Cet article, rédigé en allemand, est disponible à l'adresse https://rentree.de. Des traductions automatiques en anglais et en français sont également disponibles. Anglais, Französisch.

Origine du théâtre d'ombres

La petite pièce à laquelle j'ai assisté, d'après ce que j'ai cru comprendre, tirait son argument, comme c'est souvent le cas, de quelques-uns des épisodes les plus spectaculaires de La Pérégrination vers l'Ouest, le vieux roman de Wu Cheng'en. Le nom des Grands Classiques de la Littérature Chinoise et certainement il est le plus plaisant de tous pour un profane. Je n'ai pas l'occasion de profiter du trait car cela me frustre que m'infligent les marionnettes de Qibao dans la voiture, qui se précisent lors de l'entraînement du livre dans ma chambre d'hôtel. Ou, peut-être, ai-je pensé à tort qu'il s'agissait de lui car j'étais alors plongé dans sa lecture. Il faut dire que toutes ces histoires se ressemblent un peu. Elles mettent en scène les mêmes combats fantastiques que, sous l'œil de divinités bienveillantes, livrent, pour la bonne cause, des créatures surnaturelles afin que triomphent, défaisant les monstres dépêchés contre eux, les sages et les saints auxquels incombe la mission du juste triomphe sur le terrain de la vérité et de la justice.

Lire la suite

Cet article, rédigé en allemand, est disponible à l'adresse https://rentree.de. Des traductions automatiques en anglais et en français sont également disponibles. Anglais, Französisch.

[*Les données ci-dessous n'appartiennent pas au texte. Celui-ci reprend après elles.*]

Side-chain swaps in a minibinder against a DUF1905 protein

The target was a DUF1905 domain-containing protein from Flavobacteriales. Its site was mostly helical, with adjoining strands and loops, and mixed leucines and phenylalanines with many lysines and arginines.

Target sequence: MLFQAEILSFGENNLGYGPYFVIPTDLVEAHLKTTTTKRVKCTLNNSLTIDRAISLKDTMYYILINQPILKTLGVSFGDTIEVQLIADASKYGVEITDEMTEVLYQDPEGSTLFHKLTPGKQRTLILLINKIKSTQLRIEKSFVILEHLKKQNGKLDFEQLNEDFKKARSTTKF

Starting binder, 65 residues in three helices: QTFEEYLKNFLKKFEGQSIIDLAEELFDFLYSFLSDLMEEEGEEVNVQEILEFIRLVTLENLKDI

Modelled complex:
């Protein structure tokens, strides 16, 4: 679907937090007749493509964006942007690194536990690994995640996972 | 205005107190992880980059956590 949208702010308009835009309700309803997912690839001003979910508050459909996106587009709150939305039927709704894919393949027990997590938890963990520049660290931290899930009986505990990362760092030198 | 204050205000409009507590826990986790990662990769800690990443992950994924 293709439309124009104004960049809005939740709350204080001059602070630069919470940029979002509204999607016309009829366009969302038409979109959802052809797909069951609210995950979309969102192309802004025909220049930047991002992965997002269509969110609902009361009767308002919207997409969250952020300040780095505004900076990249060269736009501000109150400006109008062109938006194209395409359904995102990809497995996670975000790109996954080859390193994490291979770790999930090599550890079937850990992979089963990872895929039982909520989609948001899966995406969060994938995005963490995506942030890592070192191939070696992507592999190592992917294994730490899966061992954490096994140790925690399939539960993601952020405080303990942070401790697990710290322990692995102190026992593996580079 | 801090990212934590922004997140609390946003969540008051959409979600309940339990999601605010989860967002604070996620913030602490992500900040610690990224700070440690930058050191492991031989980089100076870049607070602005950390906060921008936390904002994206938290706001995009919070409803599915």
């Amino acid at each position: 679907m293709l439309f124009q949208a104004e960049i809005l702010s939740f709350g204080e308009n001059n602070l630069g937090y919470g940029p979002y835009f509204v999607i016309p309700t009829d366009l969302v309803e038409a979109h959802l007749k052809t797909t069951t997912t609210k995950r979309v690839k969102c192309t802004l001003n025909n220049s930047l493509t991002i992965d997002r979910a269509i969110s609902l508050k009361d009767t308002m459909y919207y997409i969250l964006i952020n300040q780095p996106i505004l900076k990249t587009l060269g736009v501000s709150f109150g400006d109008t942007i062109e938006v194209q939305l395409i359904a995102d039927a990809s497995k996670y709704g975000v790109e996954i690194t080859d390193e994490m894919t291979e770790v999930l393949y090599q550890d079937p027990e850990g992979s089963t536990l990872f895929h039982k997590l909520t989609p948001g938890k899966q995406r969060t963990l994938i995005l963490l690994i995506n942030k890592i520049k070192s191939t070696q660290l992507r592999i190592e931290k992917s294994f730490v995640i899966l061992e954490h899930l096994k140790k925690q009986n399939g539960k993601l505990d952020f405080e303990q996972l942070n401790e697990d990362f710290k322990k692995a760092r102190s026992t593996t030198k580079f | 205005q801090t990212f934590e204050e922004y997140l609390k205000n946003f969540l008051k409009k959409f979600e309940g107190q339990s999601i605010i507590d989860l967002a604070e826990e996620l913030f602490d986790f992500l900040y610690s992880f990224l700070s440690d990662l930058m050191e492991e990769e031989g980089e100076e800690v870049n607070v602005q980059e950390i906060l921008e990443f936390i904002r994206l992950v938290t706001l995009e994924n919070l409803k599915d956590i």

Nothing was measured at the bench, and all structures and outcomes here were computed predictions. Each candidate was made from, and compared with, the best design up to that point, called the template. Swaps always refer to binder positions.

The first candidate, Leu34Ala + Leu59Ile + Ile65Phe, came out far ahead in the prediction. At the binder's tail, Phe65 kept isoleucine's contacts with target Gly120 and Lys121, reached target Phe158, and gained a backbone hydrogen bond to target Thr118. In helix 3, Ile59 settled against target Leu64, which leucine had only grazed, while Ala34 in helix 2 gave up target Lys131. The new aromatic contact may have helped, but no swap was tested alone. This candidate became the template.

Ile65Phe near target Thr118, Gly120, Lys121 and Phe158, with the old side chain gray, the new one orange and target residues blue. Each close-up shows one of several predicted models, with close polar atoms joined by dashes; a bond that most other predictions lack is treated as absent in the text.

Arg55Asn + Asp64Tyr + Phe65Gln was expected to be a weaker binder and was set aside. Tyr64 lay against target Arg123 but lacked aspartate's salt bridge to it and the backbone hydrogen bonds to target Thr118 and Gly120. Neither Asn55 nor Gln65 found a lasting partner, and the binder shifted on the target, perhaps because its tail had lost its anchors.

Rentrée littéraire : littérature française contemporaine
Vue d'ensemble de la vie privée

Ce site web utilise des cookies afin de vous offrir la meilleure expérience utilisateur possible. Les informations des cookies sont stockées dans votre navigateur et remplissent des fonctions telles que vous reconnaître lorsque vous revenez sur notre site web et aider notre équipe à comprendre quelles sections du site vous trouvez les plus intéressantes et utiles.